Linear speed-accuracy tradeoffs in fast, discrete actions where speed manipulated, accuracy measured
SD in movement endpoints (VE) = effective target width (We)
- the variable error or standard deviation of my endpoints is equivalent to my effective target width
- the measure of accuracy was obtained by calculating the standard deviation of variable error of the movement endpoints
Manipulating MT & Amplitude results in linear relationship with performance variability (accuracy)
We = a + b(A/MT)
- linear speed accuracy equation
performance is more consistent (less variable) for movements of smaller amplitude and slower MT
- as movement time increases, effective target width also increases meaning people became more variable or less accurate
- at any given amplitude as movement time increased effective target width decreased meaning people become less variable and more accurate
- found a linear relationship between accuracy and amplitude for a constant movement time goal
If we combine A and MT what does that give us?
velocity
- manipulating MT & Amplitude (Velocity) results in linear relationship with performance variability
- graph: effective target width (We) as a function of average velocity (A/MT)

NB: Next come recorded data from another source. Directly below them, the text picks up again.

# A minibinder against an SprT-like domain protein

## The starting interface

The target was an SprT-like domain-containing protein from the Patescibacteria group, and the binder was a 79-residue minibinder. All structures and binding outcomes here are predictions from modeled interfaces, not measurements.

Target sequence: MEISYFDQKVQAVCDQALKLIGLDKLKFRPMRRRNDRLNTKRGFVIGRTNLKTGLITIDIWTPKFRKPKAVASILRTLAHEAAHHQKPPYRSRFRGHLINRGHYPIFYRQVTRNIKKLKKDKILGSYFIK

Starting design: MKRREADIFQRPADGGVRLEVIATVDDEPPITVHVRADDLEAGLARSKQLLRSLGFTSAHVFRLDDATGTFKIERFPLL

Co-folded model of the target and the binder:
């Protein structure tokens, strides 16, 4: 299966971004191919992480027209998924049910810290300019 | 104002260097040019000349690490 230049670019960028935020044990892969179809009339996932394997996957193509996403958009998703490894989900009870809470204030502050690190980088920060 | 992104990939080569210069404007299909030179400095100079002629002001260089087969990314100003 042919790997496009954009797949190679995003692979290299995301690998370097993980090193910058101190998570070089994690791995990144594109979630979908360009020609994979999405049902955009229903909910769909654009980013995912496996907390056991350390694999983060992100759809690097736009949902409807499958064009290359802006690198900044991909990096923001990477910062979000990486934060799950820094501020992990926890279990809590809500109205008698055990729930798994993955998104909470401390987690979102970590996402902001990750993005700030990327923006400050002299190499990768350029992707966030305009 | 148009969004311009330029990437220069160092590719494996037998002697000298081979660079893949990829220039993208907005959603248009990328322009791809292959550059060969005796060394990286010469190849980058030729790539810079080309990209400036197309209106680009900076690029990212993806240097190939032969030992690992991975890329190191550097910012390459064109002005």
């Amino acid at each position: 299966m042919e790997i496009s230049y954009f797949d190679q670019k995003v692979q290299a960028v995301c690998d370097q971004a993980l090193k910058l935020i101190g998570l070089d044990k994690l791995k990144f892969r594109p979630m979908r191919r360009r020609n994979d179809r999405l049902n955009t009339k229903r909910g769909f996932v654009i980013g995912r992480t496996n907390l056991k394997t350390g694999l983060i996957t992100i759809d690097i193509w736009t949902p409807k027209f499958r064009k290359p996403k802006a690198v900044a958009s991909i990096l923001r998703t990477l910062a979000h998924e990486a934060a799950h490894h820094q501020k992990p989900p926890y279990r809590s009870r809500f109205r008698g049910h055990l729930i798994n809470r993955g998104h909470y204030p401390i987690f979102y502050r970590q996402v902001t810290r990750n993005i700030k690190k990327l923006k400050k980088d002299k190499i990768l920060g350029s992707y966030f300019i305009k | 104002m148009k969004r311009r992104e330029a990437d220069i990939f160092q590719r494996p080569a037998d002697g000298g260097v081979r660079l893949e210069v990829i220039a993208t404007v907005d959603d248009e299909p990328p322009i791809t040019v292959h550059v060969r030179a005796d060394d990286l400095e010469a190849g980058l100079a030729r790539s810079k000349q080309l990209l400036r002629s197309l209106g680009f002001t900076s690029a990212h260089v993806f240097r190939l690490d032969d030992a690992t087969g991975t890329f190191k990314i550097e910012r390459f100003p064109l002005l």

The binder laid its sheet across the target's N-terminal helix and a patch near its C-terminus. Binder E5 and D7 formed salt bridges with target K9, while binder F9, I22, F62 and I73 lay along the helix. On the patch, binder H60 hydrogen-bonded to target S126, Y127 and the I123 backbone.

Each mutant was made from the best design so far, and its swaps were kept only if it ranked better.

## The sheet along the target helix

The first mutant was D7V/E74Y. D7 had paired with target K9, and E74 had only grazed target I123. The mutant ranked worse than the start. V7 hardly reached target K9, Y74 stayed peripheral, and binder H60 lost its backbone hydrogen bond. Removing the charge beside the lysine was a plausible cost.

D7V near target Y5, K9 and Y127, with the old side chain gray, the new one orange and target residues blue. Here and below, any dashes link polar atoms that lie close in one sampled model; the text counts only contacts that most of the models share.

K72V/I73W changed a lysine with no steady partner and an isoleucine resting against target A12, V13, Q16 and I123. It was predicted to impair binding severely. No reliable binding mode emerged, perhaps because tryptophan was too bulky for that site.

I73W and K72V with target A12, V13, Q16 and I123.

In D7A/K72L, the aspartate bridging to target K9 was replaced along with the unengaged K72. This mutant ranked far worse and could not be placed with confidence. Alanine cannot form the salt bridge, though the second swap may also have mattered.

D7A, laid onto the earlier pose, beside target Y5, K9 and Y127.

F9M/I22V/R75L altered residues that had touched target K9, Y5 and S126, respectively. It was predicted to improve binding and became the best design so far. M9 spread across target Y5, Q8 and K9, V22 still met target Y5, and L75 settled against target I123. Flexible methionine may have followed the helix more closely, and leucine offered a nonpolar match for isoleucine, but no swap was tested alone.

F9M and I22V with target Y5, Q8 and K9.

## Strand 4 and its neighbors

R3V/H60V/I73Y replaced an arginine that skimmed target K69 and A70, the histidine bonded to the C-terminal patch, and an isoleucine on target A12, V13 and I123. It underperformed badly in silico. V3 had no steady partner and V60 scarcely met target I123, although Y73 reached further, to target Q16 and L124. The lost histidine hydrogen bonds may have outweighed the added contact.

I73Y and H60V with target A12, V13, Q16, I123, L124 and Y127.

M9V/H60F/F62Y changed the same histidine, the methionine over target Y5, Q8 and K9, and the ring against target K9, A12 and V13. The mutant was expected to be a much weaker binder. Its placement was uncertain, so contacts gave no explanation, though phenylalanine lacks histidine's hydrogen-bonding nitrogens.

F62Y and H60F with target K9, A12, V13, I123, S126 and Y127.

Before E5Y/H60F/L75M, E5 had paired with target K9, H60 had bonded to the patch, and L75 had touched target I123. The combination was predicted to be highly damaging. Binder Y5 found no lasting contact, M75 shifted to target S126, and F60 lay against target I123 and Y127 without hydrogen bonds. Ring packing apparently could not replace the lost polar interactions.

Fitts’ Law describes the relationship
between which of the following variables
(hint, there may be >1)?
(A)The distance between 2 targets
(B) Bits of information to be processed
(C) The width of each target
(D)Movement Time
(E) Reaction Time
the distance between 2 targets, the width of each target and movement time
- bits of information to be processed and reaction time are related to hick’s law
The variable “MT” refers to the average ____________
for a series of movements,
“Log2(2A/W)” represents the __________________ of
the motor task,
“A” represents the target __________ or total distance
between targets, and
“W” is the numerical value representing
target ______________
- the variable “MT” refers to the average movement time for a series of movements,
- “Log2(2A/W)” represents the index of difficulty of the motor task,
- “A” represents the target amplitude or total distance between targets, and
- “W” is the numerical value representing value width
According to Fitts’ Law, which of the following
changes would result in an increased Index of
Difficulty for the Fitts’ tapping task?
(A)Increasing the movement time
(B) Increasing the distance between the targets
(C) Increasing the target width
(D)All of the above
(E) Both A and B
increasing the distance between the targets (manipulate this to influence index of difficulty)
- increasing the movement time is incorrect because dependent variable, it is not what we manipulate
- the answer also is not increasing our target width because by increasing target we are decreasing index of difficulty (decreased target width = increased ID)
What is Effective Target Width
a measure of?
(A)The distance between 2 targets in a rapid
single-aiming task
(B) The standard deviation of a participant’s end-
points in a rapid-single aiming task.
(C) The size of the target the participant is
aiming for in a rapid-single aiming task
(D) None of the above
the standard deviation of a participant’s end-points in a rapid-single aiming task
Logarithmic (Fitts’ Law)
what variables are manipulated and what variables are measured?
variables manipulated
- target amplitude
- target width
variable measured
- movement time
Linear (Schmidt’s Law)
what variables are manipulated and what variables are measured?
variables manipulated
- target amplitude
- movement time
- collectively it is velocity that we are manipulating
variable measured
- effective target width
1) Logarithmic speed-accuracy tradeoff primarily related to FB (feedback) processing
- as precision demands increase, importance of vision/feedback increases to achieve accuracy
- if you slow your movements down, more able to make small corrections to the movements
- movements are probably controlled using both OPEN and CLOSED-loop processes because have time to use feedback greater proportion of MT occurring after peak velocity
- greater proportion of MT occurring after peak velocity
2) Linear speed-accuracy trade-off related to force variability (fast - no time to use FB)
- very fast, temporally constrained movements. errors related to “noise” in the programmed movement
- movements are probably controlled using only OPEN-loop processes (do not see corrective movements)
- faster movements require more force, which will lead to more variability
- equal time before and after peak velocity